Print, exactly as they stand, the lines from the start of the listing to the line containing "In silico complex, binder", inclusive.

________________

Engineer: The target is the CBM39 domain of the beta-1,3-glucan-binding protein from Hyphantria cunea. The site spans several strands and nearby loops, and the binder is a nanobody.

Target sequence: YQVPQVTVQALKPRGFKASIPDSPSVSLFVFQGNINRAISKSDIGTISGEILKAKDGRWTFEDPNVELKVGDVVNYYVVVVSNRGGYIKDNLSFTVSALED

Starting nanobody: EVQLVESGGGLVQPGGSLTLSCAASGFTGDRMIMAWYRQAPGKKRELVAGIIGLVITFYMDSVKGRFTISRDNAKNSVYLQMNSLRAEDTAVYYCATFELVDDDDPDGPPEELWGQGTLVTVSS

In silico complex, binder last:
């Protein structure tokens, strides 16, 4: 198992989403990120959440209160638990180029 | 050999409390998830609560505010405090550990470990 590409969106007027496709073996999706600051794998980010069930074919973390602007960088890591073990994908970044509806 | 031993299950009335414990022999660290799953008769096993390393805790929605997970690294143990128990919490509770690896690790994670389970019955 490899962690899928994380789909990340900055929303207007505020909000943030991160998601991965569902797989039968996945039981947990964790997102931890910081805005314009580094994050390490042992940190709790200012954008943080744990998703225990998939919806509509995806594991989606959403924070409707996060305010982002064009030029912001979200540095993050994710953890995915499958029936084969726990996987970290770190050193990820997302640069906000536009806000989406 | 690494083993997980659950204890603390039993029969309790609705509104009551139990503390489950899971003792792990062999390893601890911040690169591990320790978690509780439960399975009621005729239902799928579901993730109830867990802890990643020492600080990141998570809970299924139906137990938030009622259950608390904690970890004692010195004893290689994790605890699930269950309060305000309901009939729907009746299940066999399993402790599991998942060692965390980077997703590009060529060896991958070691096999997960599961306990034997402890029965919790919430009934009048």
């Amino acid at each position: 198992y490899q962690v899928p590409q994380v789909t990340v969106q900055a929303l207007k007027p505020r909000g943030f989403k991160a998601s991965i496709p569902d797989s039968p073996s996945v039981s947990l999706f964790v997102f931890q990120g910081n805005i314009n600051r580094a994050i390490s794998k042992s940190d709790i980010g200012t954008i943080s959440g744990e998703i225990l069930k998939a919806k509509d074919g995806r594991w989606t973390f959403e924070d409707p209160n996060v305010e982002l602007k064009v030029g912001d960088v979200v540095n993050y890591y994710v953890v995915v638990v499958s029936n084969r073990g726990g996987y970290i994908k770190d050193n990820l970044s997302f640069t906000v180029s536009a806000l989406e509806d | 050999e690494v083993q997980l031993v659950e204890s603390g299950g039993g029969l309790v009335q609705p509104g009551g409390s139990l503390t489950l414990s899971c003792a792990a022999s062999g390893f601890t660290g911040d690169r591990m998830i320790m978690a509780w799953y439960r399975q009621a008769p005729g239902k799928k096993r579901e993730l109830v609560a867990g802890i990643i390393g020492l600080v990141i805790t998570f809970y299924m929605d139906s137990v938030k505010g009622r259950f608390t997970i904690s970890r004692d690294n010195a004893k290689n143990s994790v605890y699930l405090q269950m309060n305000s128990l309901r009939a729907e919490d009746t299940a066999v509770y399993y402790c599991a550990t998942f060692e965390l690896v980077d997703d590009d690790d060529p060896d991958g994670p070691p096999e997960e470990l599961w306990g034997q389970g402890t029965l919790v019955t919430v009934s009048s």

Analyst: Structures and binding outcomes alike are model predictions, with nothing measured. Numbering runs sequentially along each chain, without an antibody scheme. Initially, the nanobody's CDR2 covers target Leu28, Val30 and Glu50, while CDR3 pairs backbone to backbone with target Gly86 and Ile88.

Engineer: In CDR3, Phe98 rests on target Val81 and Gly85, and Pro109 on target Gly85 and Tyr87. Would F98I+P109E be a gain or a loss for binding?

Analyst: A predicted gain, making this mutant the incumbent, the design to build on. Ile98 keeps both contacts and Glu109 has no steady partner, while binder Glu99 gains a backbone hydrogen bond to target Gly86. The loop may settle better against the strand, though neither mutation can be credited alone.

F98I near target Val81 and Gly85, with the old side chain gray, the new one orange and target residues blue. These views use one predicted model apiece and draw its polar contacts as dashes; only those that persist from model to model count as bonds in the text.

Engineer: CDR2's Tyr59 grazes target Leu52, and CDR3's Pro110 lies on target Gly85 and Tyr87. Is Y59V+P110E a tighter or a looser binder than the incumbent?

________________

▸ Written response
Engineer: The target is the CBM39 domain of the beta-1,3-glucan-binding protein from Hyphantria cunea. The site spans several strands and nearby loops, and the binder is a nanobody.

Target sequence: YQVPQVTVQALKPRGFKASIPDSPSVSLFVFQGNINRAISKSDIGTISGEILKAKDGRWTFEDPNVELKVGDVVNYYVVVVSNRGGYIKDNLSFTVSALED

Starting nanobody: EVQLVESGGGLVQPGGSLTLSCAASGFTGDRMIMAWYRQAPGKKRELVAGIIGLVITFYMDSVKGRFTISRDNAKNSVYLQMNSLRAEDTAVYYCATFELVDDDDPDGPPEELWGQGTLVTVSS

In silico complex, binder last:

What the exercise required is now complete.